● **Work instruction**
From the records below, please print only the lines from the one containing "## Trial 5: Glu3 again" through the one containing "Phenylalanine 37 to leucine likely", both included. Skip the pictures.

● **Stored data entries**
____________________

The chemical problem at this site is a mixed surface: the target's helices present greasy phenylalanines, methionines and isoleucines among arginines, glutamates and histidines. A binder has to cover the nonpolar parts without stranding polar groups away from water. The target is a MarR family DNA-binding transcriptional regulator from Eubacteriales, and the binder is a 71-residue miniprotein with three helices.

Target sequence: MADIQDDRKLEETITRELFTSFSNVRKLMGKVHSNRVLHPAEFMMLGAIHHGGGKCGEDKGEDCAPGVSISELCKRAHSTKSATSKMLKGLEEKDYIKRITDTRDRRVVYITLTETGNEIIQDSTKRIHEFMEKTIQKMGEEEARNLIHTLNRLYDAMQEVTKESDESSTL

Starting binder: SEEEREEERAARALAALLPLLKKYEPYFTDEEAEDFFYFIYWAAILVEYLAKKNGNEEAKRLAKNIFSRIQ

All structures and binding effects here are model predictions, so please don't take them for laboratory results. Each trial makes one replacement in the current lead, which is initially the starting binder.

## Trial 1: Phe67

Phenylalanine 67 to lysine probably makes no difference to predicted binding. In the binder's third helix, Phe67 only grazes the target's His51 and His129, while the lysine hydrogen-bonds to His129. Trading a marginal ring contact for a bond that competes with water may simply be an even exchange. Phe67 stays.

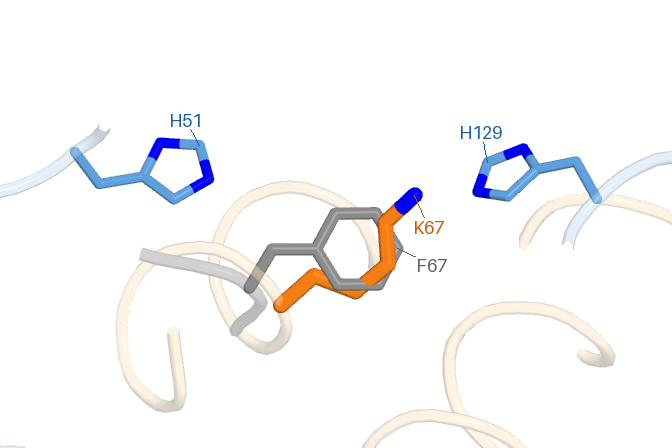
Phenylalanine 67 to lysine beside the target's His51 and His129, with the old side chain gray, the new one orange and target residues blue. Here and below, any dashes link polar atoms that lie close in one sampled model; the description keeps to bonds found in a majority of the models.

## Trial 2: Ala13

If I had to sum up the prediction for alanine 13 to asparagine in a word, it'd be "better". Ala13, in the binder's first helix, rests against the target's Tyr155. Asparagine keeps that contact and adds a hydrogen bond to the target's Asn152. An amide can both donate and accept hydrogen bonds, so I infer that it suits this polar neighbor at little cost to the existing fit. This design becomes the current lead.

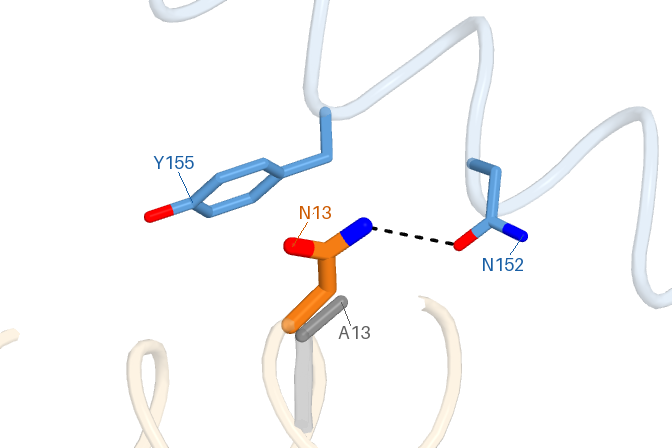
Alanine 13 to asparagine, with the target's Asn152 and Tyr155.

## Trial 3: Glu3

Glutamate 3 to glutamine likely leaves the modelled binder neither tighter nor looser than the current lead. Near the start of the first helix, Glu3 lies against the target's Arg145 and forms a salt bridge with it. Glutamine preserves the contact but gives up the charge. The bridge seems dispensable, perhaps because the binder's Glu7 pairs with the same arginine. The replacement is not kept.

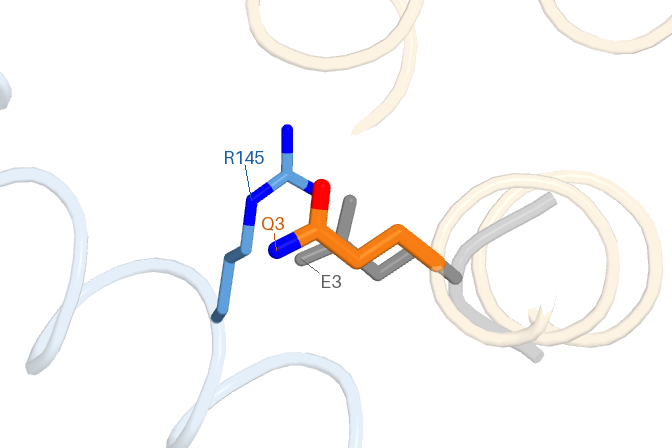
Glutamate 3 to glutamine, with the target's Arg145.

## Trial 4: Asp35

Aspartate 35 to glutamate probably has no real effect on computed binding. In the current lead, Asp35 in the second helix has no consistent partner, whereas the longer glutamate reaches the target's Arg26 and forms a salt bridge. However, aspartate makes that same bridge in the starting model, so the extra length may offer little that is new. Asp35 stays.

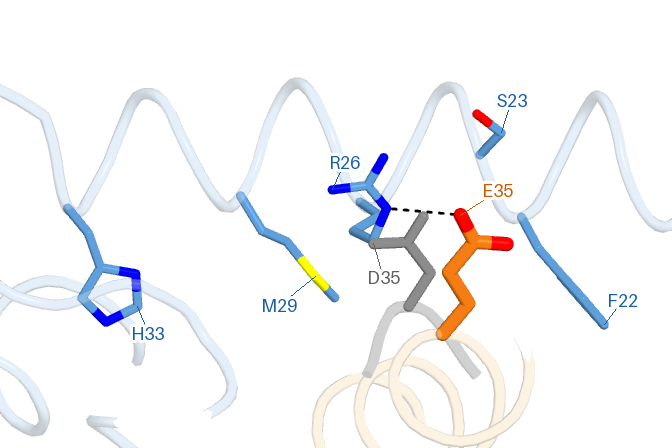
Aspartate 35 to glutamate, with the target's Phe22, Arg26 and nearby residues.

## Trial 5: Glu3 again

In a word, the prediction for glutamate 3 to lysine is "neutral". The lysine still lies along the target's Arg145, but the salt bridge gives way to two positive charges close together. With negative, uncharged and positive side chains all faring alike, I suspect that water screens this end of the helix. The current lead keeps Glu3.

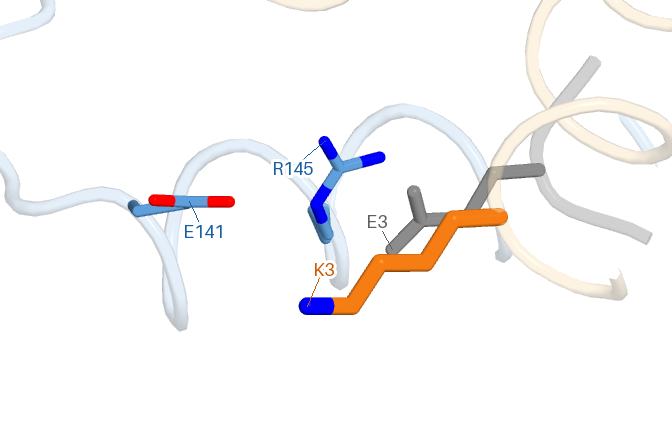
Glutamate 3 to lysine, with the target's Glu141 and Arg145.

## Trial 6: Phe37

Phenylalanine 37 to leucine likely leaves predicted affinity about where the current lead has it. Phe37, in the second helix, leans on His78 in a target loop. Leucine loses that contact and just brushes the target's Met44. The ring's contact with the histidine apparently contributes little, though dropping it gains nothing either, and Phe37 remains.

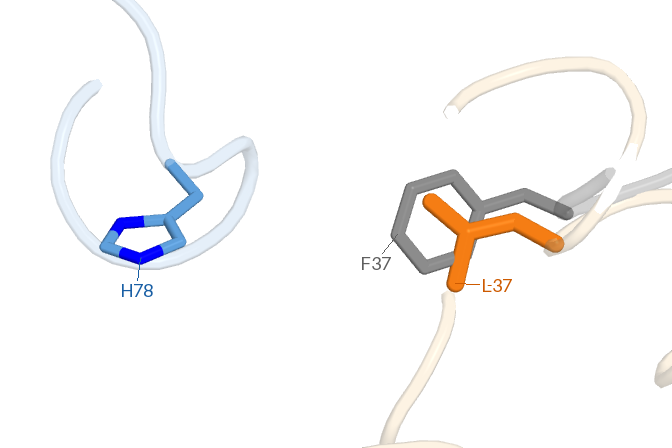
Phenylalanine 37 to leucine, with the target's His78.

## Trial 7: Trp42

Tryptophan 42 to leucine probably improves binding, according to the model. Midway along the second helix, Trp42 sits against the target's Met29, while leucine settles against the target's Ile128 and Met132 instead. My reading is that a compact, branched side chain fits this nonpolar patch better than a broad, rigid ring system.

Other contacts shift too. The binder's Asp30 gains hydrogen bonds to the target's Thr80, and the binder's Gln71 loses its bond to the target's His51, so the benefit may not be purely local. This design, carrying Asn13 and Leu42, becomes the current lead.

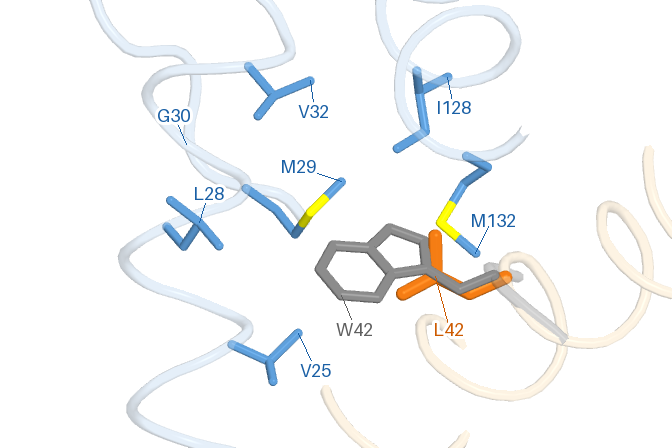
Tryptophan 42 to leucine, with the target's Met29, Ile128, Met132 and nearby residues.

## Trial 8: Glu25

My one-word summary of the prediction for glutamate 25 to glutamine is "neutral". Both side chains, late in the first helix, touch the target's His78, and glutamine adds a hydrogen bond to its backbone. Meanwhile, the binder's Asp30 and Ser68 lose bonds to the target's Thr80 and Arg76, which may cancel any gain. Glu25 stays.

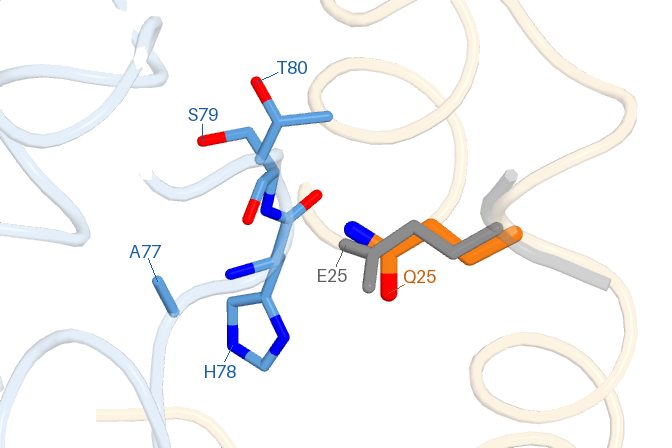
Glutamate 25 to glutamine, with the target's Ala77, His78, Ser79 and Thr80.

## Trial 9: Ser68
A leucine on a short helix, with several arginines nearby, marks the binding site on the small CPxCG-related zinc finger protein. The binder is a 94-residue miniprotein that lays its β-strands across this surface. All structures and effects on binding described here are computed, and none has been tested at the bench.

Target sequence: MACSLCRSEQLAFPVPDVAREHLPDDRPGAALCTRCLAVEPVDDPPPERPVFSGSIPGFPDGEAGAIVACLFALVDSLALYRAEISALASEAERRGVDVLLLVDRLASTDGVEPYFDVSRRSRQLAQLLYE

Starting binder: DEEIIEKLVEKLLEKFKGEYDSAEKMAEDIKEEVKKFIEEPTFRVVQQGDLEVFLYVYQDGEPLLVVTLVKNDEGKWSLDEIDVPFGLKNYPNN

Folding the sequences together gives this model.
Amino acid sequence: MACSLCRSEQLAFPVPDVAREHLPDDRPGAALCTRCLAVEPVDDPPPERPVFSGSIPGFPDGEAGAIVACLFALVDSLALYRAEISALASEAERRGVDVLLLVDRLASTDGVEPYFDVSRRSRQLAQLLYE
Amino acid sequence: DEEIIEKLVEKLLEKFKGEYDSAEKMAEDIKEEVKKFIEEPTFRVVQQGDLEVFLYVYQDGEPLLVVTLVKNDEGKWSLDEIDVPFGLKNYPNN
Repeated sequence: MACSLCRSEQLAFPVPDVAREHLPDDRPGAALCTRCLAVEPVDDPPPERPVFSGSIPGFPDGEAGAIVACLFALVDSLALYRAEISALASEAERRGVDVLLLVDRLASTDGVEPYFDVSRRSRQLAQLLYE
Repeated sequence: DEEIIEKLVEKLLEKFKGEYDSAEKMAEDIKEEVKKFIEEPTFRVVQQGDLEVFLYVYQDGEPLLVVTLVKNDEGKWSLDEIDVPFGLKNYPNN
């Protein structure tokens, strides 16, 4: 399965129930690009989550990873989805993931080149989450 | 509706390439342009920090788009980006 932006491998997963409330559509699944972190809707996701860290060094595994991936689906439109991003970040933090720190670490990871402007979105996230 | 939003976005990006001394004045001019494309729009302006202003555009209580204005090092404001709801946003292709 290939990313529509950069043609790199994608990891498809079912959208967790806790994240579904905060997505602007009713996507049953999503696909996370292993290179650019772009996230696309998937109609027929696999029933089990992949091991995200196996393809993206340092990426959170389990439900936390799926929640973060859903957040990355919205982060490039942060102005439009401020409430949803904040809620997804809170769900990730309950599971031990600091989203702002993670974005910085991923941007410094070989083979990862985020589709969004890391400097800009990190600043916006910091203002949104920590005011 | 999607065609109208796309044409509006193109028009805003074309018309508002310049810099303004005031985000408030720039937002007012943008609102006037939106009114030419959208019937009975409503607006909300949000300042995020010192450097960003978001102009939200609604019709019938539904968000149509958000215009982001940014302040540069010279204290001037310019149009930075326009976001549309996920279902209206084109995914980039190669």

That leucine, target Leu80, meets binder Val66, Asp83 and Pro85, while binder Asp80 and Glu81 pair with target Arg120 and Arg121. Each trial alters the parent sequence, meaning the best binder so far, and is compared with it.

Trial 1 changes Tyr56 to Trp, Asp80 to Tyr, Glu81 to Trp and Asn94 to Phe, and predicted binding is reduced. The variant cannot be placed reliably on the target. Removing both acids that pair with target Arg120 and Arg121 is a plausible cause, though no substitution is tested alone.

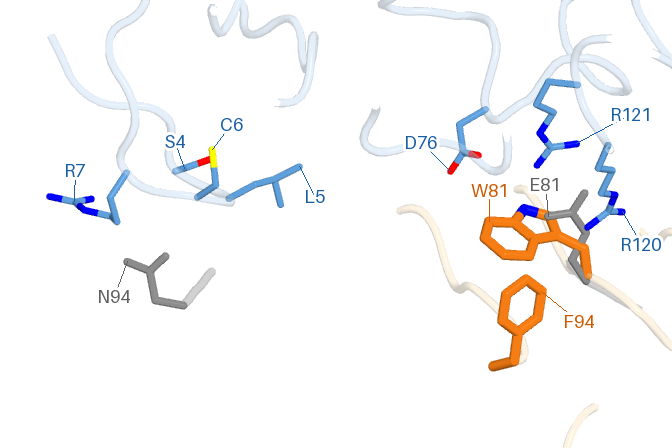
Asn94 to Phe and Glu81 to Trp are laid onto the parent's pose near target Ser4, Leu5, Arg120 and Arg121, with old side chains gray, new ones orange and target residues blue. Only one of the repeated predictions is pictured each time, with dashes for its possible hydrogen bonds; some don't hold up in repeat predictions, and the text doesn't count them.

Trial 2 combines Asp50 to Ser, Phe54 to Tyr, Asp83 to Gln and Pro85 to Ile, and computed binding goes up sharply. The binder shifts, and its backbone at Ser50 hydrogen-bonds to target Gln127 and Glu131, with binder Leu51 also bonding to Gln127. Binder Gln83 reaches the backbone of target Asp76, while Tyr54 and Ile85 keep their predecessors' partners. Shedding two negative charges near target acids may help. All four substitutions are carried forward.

____________________

● **Response to the task**
## Trial 5: Glu3 again

In a word, the prediction for glutamate 3 to lysine is "neutral". The lysine still lies along the target's Arg145, but the salt bridge gives way to two positive charges close together. With negative, uncharged and positive side chains all faring alike, I suspect that water screens this end of the helix. The current lead keeps Glu3.

Glutamate 3 to lysine, with the target's Glu141 and Arg145.

## Trial 6: Phe37

Phenylalanine 37 to leucine likely leaves predicted affinity about where the current lead has it. Phe37, in the second helix, leans on His78 in a target loop. Leucine loses that contact and just brushes the target's Met44. The ring's contact with the histidine apparently contributes little, though dropping it gains nothing either, and Phe37 remains.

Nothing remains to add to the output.